━━━ Information shown ━━━

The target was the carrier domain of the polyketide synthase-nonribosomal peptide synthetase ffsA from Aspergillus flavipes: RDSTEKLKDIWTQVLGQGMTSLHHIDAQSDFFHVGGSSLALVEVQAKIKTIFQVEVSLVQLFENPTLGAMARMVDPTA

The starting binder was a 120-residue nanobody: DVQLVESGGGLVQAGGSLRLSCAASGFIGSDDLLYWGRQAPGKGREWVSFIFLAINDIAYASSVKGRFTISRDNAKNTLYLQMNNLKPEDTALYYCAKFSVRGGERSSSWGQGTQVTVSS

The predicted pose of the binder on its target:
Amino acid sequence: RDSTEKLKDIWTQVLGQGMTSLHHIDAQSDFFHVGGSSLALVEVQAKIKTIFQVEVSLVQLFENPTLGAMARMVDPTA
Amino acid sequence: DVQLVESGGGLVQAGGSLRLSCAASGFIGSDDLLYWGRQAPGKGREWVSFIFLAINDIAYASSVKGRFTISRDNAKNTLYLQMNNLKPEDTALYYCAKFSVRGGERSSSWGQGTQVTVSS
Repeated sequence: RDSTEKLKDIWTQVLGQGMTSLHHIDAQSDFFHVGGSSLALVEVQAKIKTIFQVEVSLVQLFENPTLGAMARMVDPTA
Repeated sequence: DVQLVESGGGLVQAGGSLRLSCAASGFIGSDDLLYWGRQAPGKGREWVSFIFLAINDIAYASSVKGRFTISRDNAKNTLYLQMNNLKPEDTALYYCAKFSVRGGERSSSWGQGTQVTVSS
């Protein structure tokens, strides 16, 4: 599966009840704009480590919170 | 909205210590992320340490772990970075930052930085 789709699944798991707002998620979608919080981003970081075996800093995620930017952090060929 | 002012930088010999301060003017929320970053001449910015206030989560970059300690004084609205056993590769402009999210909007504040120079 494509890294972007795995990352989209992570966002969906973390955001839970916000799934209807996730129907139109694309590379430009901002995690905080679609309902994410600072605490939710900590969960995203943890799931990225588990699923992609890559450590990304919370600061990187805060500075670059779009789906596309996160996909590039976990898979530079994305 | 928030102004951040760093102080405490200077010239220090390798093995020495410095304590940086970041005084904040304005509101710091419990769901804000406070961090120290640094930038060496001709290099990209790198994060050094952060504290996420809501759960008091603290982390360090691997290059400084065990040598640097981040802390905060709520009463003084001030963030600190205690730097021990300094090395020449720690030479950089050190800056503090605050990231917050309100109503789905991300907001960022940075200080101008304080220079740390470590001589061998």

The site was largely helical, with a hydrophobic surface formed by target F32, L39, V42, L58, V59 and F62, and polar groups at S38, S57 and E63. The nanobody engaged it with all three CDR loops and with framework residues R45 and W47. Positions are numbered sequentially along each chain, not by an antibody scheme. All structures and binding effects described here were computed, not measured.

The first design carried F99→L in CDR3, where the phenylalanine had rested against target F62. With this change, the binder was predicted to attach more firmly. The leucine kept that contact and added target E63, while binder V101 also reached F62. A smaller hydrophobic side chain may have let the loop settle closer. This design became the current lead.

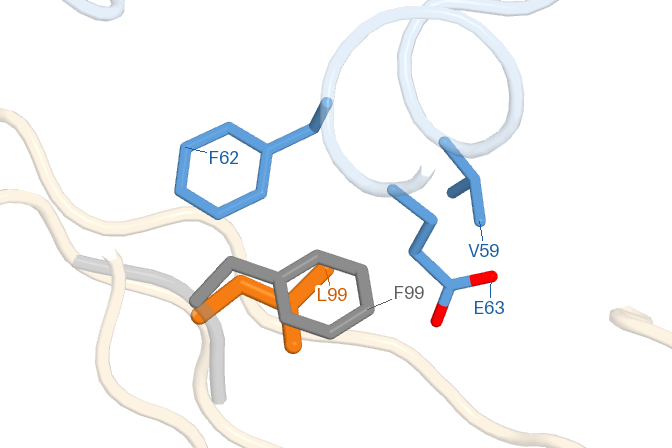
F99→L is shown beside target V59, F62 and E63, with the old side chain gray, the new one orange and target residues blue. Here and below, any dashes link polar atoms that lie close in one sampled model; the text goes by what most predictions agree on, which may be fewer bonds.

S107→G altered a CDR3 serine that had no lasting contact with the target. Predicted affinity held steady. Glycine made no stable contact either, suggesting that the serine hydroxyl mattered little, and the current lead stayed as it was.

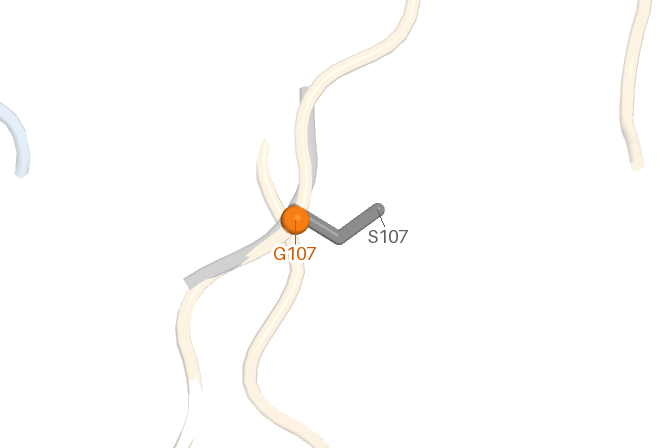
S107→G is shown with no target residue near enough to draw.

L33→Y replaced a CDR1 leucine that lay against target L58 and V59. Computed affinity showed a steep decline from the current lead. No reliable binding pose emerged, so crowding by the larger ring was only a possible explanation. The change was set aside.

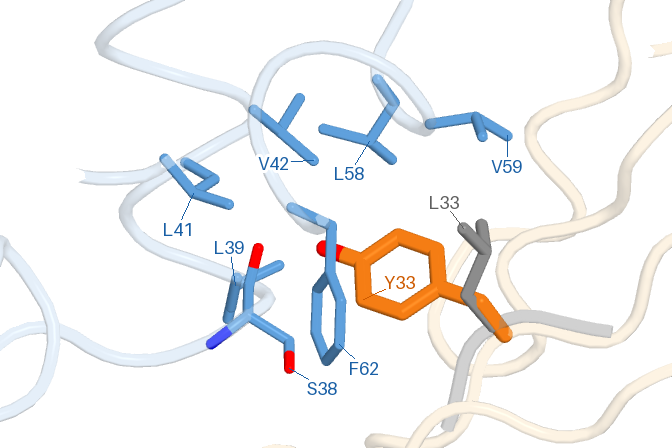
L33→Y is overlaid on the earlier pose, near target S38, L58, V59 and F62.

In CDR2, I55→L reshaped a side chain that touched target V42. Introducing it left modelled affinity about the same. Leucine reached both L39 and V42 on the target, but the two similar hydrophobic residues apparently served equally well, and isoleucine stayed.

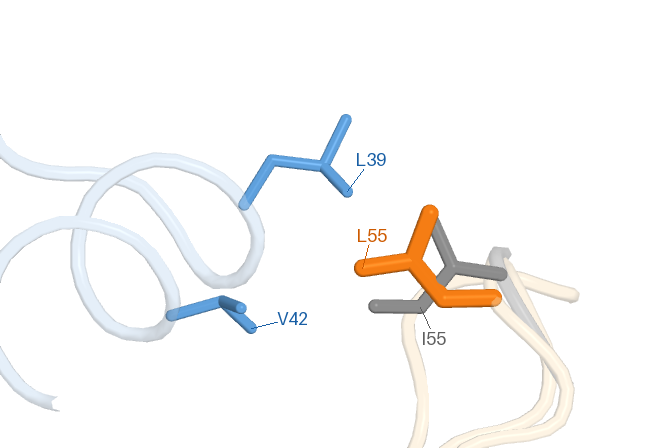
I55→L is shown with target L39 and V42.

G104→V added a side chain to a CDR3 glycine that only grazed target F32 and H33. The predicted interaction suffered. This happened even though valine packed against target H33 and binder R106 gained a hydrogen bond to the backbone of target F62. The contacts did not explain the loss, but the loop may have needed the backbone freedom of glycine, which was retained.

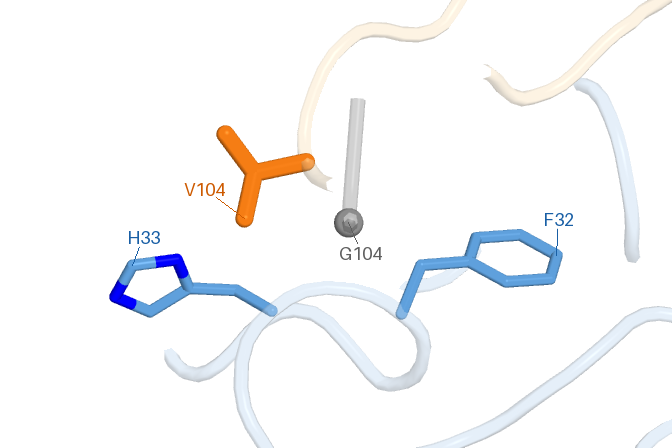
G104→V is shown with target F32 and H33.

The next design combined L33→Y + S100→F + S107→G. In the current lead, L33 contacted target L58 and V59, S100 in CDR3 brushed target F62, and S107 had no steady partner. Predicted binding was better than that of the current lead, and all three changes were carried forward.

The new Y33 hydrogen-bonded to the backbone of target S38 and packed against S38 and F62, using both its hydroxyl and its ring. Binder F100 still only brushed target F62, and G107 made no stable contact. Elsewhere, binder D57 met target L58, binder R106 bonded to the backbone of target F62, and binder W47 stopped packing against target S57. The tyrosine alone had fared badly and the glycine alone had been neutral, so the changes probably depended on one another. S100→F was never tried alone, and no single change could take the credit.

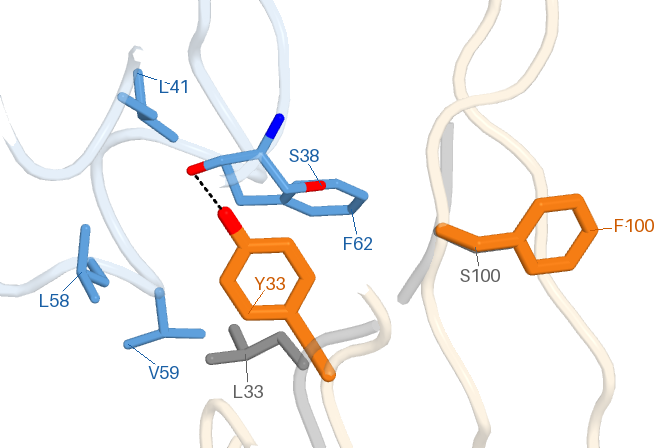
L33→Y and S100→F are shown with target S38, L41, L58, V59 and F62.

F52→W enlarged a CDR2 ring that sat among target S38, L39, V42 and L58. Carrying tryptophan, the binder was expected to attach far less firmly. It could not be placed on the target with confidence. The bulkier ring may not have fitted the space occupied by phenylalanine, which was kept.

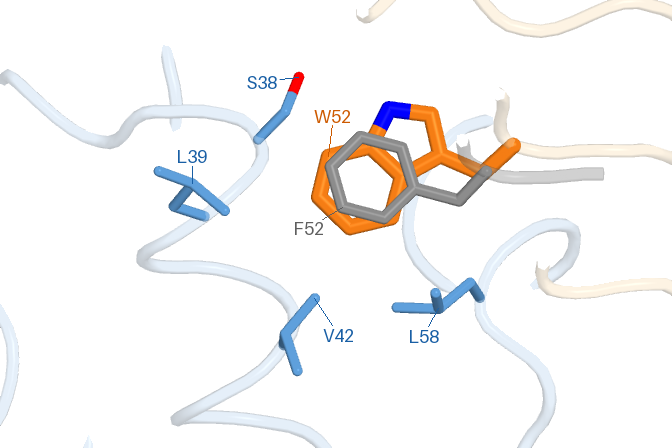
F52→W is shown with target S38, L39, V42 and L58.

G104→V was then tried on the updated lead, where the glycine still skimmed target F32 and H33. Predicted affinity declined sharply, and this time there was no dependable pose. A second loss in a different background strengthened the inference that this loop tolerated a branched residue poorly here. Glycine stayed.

━━━

Exercise instructions: Exactly as written, copy the entries above without their pictures.

Solution to this problem:
The target was the carrier domain of the polyketide synthase-nonribosomal peptide synthetase ffsA from Aspergillus flavipes: RDSTEKLKDIWTQVLGQGMTSLHHIDAQSDFFHVGGSSLALVEVQAKIKTIFQVEVSLVQLFENPTLGAMARMVDPTA

The starting binder was a 120-residue nanobody: DVQLVESGGGLVQAGGSLRLSCAASGFIGSDDLLYWGRQAPGKGREWVSFIFLAINDIAYASSVKGRFTISRDNAKNTLYLQMNNLKPEDTALYYCAKFSVRGGERSSSWGQGTQVTVSS

The predicted pose of the binder on its target:
Amino acid sequence: RDSTEKLKDIWTQVLGQGMTSLHHIDAQSDFFHVGGSSLALVEVQAKIKTIFQVEVSLVQLFENPTLGAMARMVDPTA
Amino acid sequence: DVQLVESGGGLVQAGGSLRLSCAASGFIGSDDLLYWGRQAPGKGREWVSFIFLAINDIAYASSVKGRFTISRDNAKNTLYLQMNNLKPEDTALYYCAKFSVRGGERSSSWGQGTQVTVSS
Repeated sequence: RDSTEKLKDIWTQVLGQGMTSLHHIDAQSDFFHVGGSSLALVEVQAKIKTIFQVEVSLVQLFENPTLGAMARMVDPTA
Repeated sequence: DVQLVESGGGLVQAGGSLRLSCAASGFIGSDDLLYWGRQAPGKGREWVSFIFLAINDIAYASSVKGRFTISRDNAKNTLYLQMNNLKPEDTALYYCAKFSVRGGERSSSWGQGTQVTVSS
């Protein structure tokens, strides 16, 4: 599966009840704009480590919170 | 909205210590992320340490772990970075930052930085 789709699944798991707002998620979608919080981003970081075996800093995620930017952090060929 | 002012930088010999301060003017929320970053001449910015206030989560970059300690004084609205056993590769402009999210909007504040120079 494509890294972007795995990352989209992570966002969906973390955001839970916000799934209807996730129907139109694309590379430009901002995690905080679609309902994410600072605490939710900590969960995203943890799931990225588990699923992609890559450590990304919370600061990187805060500075670059779009789906596309996160996909590039976990898979530079994305 | 928030102004951040760093102080405490200077010239220090390798093995020495410095304590940086970041005084904040304005509101710091419990769901804000406070961090120290640094930038060496001709290099990209790198994060050094952060504290996420809501759960008091603290982390360090691997290059400084065990040598640097981040802390905060709520009463003084001030963030600190205690730097021990300094090395020449720690030479950089050190800056503090605050990231917050309100109503789905991300907001960022940075200080101008304080220079740390470590001589061998």

The site was largely helical, with a hydrophobic surface formed by target F32, L39, V42, L58, V59 and F62, and polar groups at S38, S57 and E63. The nanobody engaged it with all three CDR loops and with framework residues R45 and W47. Positions are numbered sequentially along each chain, not by an antibody scheme. All structures and binding effects described here were computed, not measured.

The first design carried F99→L in CDR3, where the phenylalanine had rested against target F62. With this change, the binder was predicted to attach more firmly. The leucine kept that contact and added target E63, while binder V101 also reached F62. A smaller hydrophobic side chain may have let the loop settle closer. This design became the current lead.

F99→L is shown beside target V59, F62 and E63, with the old side chain gray, the new one orange and target residues blue. Here and below, any dashes link polar atoms that lie close in one sampled model; the text goes by what most predictions agree on, which may be fewer bonds.

S107→G altered a CDR3 serine that had no lasting contact with the target. Predicted affinity held steady. Glycine made no stable contact either, suggesting that the serine hydroxyl mattered little, and the current lead stayed as it was.

S107→G is shown with no target residue near enough to draw.

L33→Y replaced a CDR1 leucine that lay against target L58 and V59. Computed affinity showed a steep decline from the current lead. No reliable binding pose emerged, so crowding by the larger ring was only a possible explanation. The change was set aside.

L33→Y is overlaid on the earlier pose, near target S38, L58, V59 and F62.

In CDR2, I55→L reshaped a side chain that touched target V42. Introducing it left modelled affinity about the same. Leucine reached both L39 and V42 on the target, but the two similar hydrophobic residues apparently served equally well, and isoleucine stayed.

I55→L is shown with target L39 and V42.

G104→V added a side chain to a CDR3 glycine that only grazed target F32 and H33. The predicted interaction suffered. This happened even though valine packed against target H33 and binder R106 gained a hydrogen bond to the backbone of target F62. The contacts did not explain the loss, but the loop may have needed the backbone freedom of glycine, which was retained.

G104→V is shown with target F32 and H33.

The next design combined L33→Y + S100→F + S107→G. In the current lead, L33 contacted target L58 and V59, S100 in CDR3 brushed target F62, and S107 had no steady partner. Predicted binding was better than that of the current lead, and all three changes were carried forward.

The new Y33 hydrogen-bonded to the backbone of target S38 and packed against S38 and F62, using both its hydroxyl and its ring. Binder F100 still only brushed target F62, and G107 made no stable contact. Elsewhere, binder D57 met target L58, binder R106 bonded to the backbone of target F62, and binder W47 stopped packing against target S57. The tyrosine alone had fared badly and the glycine alone had been neutral, so the changes probably depended on one another. S100→F was never tried alone, and no single change could take the credit.

L33→Y and S100→F are shown with target S38, L41, L58, V59 and F62.

F52→W enlarged a CDR2 ring that sat among target S38, L39, V42 and L58. Carrying tryptophan, the binder was expected to attach far less firmly. It could not be placed on the target with confidence. The bulkier ring may not have fitted the space occupied by phenylalanine, which was kept.

F52→W is shown with target S38, L39, V42 and L58.

G104→V was then tried on the updated lead, where the glycine still skimmed target F32 and H33. Predicted affinity declined sharply, and this time there was no dependable pose. A second loss in a different background strengthened the inference that this loop tolerated a branched residue poorly here. Glycine stayed.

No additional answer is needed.